There are some drawbacks to FCEVs, though.
Infrastructure, for one.
For all the advantages hydrogen has, it has one main disadvantage. Hydrogen needs to be compressed at very high pressures, which makes the storage and transportation of it very hard.
Most car manufacturers — companies like Tesla, VW, Volvo, Nissan, and Ford — have focused on manufacturing BEV vehicles.
In contrast, only a handful of car manufacturers (Honda, Hyundai, and Toyota) are making FCEVs. By the way, it’s no coincidence that two out of the three companies are Japanese. As we mentioned, Japan has big plans for hydrogen…
But the point is, there are way more BEVs on the roads than FCEVs, which means that there aren’t many FCEV fueling stations around.

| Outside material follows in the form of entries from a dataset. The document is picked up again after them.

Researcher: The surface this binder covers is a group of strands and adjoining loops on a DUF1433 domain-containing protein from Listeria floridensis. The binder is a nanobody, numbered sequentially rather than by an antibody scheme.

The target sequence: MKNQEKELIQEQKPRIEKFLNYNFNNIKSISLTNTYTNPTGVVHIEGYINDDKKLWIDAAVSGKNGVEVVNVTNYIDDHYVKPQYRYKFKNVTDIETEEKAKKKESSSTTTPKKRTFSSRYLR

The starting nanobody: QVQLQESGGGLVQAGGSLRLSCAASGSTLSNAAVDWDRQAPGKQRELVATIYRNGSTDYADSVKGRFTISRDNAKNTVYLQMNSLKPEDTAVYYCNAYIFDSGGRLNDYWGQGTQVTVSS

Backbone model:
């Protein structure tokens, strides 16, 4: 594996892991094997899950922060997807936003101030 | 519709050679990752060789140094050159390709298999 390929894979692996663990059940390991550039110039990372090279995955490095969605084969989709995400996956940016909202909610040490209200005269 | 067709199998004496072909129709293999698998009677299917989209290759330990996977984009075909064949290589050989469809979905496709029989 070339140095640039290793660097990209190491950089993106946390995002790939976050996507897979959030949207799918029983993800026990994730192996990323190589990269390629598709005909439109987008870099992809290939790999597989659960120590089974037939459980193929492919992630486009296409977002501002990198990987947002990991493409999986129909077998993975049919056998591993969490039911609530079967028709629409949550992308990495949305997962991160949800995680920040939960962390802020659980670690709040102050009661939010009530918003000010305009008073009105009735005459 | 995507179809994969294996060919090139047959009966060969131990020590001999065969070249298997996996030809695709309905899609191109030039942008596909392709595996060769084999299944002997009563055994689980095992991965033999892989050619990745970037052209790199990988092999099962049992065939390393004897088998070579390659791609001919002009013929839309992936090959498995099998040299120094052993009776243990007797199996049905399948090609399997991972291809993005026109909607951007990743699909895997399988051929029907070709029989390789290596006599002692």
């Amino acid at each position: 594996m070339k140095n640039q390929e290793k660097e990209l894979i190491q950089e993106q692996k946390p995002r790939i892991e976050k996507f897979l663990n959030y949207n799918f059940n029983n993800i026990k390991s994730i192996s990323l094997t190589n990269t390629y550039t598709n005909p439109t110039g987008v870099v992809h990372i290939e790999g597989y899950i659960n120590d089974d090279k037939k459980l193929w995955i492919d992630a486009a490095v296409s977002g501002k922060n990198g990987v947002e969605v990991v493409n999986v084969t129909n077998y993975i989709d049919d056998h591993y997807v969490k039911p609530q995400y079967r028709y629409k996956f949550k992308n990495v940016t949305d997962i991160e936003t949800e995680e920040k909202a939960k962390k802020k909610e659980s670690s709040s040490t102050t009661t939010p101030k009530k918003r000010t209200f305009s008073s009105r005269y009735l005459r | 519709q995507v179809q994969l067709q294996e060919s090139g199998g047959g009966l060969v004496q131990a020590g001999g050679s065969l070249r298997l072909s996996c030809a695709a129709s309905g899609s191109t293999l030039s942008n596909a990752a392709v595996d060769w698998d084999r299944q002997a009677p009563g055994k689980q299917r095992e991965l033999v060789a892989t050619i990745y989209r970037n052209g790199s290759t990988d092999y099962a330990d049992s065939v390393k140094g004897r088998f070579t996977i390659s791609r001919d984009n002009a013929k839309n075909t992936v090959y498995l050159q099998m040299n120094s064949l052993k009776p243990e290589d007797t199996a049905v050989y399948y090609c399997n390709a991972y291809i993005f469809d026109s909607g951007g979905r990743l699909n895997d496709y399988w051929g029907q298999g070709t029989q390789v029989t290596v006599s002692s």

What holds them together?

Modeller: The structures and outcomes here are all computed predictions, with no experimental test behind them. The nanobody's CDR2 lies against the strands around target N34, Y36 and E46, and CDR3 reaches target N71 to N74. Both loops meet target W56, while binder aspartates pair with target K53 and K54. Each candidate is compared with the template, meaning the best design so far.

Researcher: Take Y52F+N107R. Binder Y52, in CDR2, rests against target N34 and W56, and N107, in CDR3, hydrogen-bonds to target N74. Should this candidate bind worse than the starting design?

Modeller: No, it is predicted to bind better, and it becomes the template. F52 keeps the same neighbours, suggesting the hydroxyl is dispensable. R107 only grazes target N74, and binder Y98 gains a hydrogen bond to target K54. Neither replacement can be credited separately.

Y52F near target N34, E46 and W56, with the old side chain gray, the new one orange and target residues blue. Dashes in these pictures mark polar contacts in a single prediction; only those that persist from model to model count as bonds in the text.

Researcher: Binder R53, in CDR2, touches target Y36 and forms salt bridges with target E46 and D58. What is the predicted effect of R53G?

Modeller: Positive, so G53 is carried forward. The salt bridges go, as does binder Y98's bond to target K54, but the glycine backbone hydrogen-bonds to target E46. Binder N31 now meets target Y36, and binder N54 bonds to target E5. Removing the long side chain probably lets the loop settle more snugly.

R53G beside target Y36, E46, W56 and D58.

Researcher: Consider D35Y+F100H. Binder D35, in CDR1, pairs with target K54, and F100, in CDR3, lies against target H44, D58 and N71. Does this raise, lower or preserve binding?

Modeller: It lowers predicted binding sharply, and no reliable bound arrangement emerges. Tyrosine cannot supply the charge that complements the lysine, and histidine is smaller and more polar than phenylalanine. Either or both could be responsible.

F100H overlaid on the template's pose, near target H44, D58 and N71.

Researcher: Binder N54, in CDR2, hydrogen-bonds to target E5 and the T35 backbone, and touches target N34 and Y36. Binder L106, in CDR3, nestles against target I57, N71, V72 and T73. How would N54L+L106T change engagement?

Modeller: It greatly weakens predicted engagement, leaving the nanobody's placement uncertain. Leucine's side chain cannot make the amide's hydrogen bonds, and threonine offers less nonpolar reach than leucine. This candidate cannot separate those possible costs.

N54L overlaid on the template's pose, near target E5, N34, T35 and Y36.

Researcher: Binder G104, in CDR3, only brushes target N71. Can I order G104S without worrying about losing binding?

And then there’s the issue of efficiency.
By the time hydrogen has been produced, compressed, transported to the fueling hydrogen station, and then turned to electricity inside the car and used to move the vehicle, its efficiency is only 38%. That’s pretty low.
In contrast, an EV converts electricity into movement, which makes it much more efficient. An EV can convert more than 77% of the electricity from the grid into power.
So which one will win the race?
It’s too early to tell, but hydrogen could give batteries a run for its money!
Could hydrogen replace fossil fuels?
In short, while hydrogen is not devoid of issues, it has one big advantage: versatility.
It has the potential to replace fossil fuels in many industrial processes and uses such as making steel, cement, and fertiliser, but also in transport.
And in our corner of the world, Australia is looking to become a leader in hydrogen production.
Hydrogen is one of the main technologies Australia is focusing on to reduce emissions, and with some of our trading partners — like South Korea, Japan, and Europe — investing in hydrogen technology to meet their net-zero commitments, it brings an export opportunity to Australia.
The estimate is that Australia’s hydrogen exports could be worth as much as $10 billion a year by 2040, according to the Australian Renewable Energy Agency.
This should make Australian investors ears perk up.
And while much of the push has come from the government, there are certainly many companies out there on the ASX involved in green hydrogen.
Just to name a few, Fortescue Metals Group [ASX:FMG] has been a big investor in renewable energy and green hydrogen around the world through its subsidiary Fortescue Future Industries.
Province Resources [ASX:PRL] is developing the HyEnergy green hydrogen project in Western Australia, which is expected to generate 550,000 tonnes per year of green hydrogen.
And Frontier Energy [ASX:FHE] is building the Bristol Springs Green Hydrogen Project in Western Australia.
Just note that the companies mentioned here are not recommendations, and by no means a comprehensive list. They’re just a place to get you started on your research.
All in all, hydrogen is a very exciting opportunity and something investors should be keeping an eye on.